Kibice idący na stadion lub w jego okolice (Nie wszyscy mieli bilety) w 99% byli ubrani w koszulki biało-czerwone (Polacy) lub czerwone z rosyjskimi emblematami (Rosjanie). Ci, którzy nie mieli takich koszulek, obowiązkowo mieli cokolwiek, co wyraźnie świadczyło o tym, że są kibicami i wskazywało, który kraj reprezentują. Były to czapeczki, kapelusze, szaliki, flagi lub małe chorągiewki danego państwa, różnego rodzaju emblematy, zabawne przebrania, hasła i napisy. Między tłumem spokojnie i radośnie idących ramię w ramię kibiców rosyjskich i polskich, wchodziło po dwoje, troje młodzieńców ubranych na czarno lub w lekkie, popielate bluzy z kapturami i to oni właśnie robili zamieszanie i wszczynali bójki w środku przemarszu. Niektórych policja łapała i rzucała na glebę na poboczu chodnika lub na trawę, ale niektórzy zdążyli już zrobić taki rejwach, że nie było wiadomo, kto zaczął i nawalali się wszyscy po kolei.

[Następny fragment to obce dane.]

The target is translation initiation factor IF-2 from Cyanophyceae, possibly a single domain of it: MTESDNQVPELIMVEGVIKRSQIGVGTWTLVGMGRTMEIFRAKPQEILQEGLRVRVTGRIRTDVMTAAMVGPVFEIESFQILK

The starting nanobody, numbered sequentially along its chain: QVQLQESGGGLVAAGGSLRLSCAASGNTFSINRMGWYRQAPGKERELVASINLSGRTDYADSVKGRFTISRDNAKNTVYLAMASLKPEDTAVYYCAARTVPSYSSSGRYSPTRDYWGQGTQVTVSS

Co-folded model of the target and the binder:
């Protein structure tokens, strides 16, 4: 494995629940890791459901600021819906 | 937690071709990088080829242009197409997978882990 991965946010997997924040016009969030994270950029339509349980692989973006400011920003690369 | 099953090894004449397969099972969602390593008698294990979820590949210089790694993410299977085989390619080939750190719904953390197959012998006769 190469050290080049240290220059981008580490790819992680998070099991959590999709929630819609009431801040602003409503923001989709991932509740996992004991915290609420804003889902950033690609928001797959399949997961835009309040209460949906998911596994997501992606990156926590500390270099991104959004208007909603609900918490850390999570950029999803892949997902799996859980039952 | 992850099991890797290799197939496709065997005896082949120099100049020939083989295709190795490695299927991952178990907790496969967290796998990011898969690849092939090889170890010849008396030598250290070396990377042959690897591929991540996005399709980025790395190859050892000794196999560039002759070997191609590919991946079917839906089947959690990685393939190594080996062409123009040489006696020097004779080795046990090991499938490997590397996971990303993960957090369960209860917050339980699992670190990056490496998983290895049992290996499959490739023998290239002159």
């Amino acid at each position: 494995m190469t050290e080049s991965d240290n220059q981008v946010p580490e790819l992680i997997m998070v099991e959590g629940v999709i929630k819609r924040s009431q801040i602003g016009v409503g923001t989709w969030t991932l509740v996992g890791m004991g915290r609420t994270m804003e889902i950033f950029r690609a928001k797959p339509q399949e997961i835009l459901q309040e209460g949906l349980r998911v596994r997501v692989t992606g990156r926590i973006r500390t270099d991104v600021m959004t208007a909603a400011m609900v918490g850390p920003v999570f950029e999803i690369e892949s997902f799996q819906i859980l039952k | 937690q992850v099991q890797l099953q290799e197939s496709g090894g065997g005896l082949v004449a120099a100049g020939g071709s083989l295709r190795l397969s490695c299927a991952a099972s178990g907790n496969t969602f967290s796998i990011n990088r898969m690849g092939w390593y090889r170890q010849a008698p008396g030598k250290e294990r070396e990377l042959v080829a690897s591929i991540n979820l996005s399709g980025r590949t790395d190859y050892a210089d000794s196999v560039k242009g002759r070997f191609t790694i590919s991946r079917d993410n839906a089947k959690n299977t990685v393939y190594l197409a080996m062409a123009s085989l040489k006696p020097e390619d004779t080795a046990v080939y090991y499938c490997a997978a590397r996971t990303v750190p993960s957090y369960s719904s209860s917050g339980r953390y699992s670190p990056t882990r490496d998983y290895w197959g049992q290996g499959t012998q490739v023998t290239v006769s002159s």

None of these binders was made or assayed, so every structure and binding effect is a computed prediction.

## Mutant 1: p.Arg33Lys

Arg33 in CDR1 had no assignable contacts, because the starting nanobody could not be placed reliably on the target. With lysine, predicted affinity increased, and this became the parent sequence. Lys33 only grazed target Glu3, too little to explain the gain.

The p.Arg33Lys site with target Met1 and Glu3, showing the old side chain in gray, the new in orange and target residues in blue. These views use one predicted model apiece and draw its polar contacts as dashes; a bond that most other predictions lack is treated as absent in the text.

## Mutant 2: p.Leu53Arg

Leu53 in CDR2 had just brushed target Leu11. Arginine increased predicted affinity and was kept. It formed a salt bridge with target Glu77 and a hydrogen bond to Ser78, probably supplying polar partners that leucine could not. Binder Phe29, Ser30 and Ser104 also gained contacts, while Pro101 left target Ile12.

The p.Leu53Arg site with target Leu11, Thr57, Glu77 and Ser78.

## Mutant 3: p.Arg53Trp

                                            tych dwóch w czarnym, rozpoczynają awanturę

Zobaczyłam, jak się robi taką zadymę. Dwóch młodych w czarnych ubraniach (zdjęli z siebie flagi, którymi byli owinięci- w tym przypadku była to flaga rosyjska, jeszcze widać jej kawałek, gdy jeden z nich zwija ją, żeby schować, a ten stojący tyłem zdążył już to zrobić i ma ją w kieszeni spodni) zaczynają najpierw niby bić się między sobą. Ludzie odstępują na boki, przystają, oglądają się, ale nie łapią jeszcze co jest grane. Parę kroków od nich nadciąga gęsty szpaler kibiców, kierujący się na stadion. Ci dwaj niezbyt groźnie się okładając, odskakują na spore odległości i znów rzucają się na siebie, jak koguty,  potrącając celowo innych wokół, spokojnie maszerujących kibiców. Potrąceni, nieświadomi podstępu, odpychają napastników, ci szybko zakrywają twarze szalikami i biją już teraz nie siebie, a kibiców.  Za  chwilę powstaje tulmut ciał i cała grupa kibiców z różnych krajów bije się już na dobre, chociaż nikt z nich nie wie, po co i dlaczego. Policja widziała, jak tych dwóch czarnych zaczynało, ale nie reagowała. No bo to, że dwóch chłopaków się niegroźnie okłada, nie wymaga jeszcze interwencji. Gdy policjanci podjęli decyzję o interwencji, w bójce brali już Bogu ducha winni kibice Polscy i Rosyjscy i to oni byli wyłapywani. Dwóch czarnych, kocimi skokami pobiegło do wylotu mostu, w stronę palmy, aby sprowokować bójkę w następnej grupie maszerujących na mecz kibiców różnej narodowości. A Ci, niech tu sobie głowy urywają i policja niech ich wyłapuje i wywozi. Tak sobie to sprytnie wymyślili.